TraQuLA: Transparent Question Answering Over RDF Through Linguistic Analysis

Published: 01 Jan 2024, Last Modified: 07 Oct 2024ICWE 2024EveryoneRevisionsBibTeXCC BY-SA 4.0
Abstract: Answering complex questions over knowledge graphs has gained popularity recently. Systems based on large language models seem to achieve top performance. However, these models may generate content that looks reasonable but is incorrect. They also lack transparency, making it impossible to exactly explain why a particular answer was generated. To tackle these problems we present the TraQuLA (Transparent QUestion-answering through Linguistic Analysis) system – a rule-based system developed through linguistic analysis of datasets of complex questions over DBpedia and Wikidata.
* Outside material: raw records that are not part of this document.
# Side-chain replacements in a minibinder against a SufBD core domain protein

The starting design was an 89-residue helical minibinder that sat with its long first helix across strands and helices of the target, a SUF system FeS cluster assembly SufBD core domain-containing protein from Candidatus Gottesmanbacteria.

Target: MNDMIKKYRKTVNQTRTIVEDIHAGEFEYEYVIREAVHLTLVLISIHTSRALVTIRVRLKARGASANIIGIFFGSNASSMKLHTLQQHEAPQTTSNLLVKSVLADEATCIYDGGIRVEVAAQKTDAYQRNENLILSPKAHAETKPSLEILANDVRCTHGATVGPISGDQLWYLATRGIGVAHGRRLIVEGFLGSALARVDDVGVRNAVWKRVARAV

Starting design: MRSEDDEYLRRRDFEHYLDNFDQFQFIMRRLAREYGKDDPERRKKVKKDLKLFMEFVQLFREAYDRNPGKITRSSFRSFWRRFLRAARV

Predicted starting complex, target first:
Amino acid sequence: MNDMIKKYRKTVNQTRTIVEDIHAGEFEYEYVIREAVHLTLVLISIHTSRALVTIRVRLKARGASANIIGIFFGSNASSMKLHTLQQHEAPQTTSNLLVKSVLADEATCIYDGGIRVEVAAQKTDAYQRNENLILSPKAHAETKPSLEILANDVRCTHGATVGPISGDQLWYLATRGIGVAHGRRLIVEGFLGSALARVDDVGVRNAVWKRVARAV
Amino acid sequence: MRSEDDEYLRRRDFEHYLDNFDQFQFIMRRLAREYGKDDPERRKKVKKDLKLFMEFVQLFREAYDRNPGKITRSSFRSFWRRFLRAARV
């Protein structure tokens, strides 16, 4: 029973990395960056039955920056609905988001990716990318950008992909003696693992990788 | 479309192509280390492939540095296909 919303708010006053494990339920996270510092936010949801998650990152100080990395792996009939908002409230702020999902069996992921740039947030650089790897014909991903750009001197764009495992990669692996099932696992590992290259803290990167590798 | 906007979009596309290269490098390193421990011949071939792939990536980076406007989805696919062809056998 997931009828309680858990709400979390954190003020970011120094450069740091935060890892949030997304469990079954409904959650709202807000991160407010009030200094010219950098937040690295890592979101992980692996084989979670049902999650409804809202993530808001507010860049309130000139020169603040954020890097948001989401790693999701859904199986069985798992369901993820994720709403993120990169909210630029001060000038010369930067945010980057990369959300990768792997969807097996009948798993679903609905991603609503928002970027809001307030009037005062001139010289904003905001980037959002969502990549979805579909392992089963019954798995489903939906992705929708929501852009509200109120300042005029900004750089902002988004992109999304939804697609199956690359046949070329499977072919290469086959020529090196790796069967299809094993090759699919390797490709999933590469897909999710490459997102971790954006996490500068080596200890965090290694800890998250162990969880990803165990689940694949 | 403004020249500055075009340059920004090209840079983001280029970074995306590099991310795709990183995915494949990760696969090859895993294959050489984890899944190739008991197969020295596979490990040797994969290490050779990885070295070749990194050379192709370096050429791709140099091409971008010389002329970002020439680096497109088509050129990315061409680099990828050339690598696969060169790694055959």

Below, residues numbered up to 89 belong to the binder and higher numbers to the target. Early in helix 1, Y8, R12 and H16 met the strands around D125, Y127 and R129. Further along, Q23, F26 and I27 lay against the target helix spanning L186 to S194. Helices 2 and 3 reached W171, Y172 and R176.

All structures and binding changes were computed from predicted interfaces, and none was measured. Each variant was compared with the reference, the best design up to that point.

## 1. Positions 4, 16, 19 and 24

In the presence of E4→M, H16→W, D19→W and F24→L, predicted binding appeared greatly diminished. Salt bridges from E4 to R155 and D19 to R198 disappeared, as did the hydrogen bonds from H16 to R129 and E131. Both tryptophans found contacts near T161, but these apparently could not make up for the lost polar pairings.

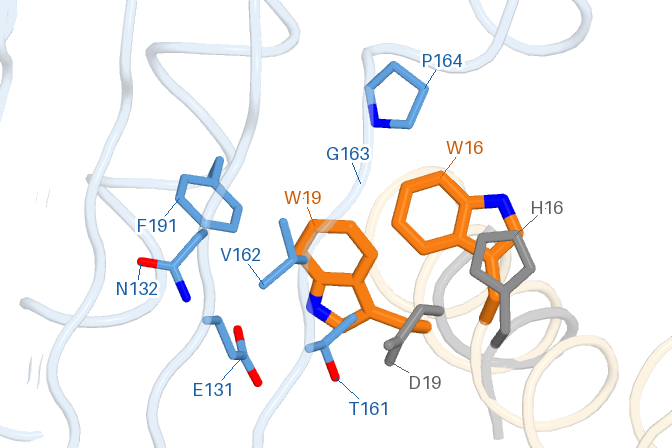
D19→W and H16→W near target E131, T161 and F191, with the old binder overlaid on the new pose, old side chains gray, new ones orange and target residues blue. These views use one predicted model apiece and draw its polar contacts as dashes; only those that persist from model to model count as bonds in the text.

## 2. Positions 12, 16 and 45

TraQuLA defines a question’s type and extracts its semantic component candidates (named entities, properties and class names). For the extraction of properties, whose natural language verbalisations are most diverse, we built an extensive database which matches DBpedia/Wikidata properties to natural language expressions, allowing linguistic variation. TraQuLA generates semantic parses for the components and ranks them by each question’s structure and morphological features. The ranked parses are then analysed top down according to their patterns, also noting linguistic aspects, until a solution is found and a SPARQL query is produced. TraQuLA outperforms the existing baseline systems on the LC-QuAD 1.0 and competes with ChatGPT-based systems on LC-QuAD 2.0. For the LC-QuAD 1.0 test set, we developed an evaluation approach that accepts multiple ways to answer the questions (some ignored by the dataset) and curated some errors. TraQuLa contains no “black boxes” of neural networks or machine learning and makes its answer construction traceable. Users can therefore better rely on them and assess their correctness.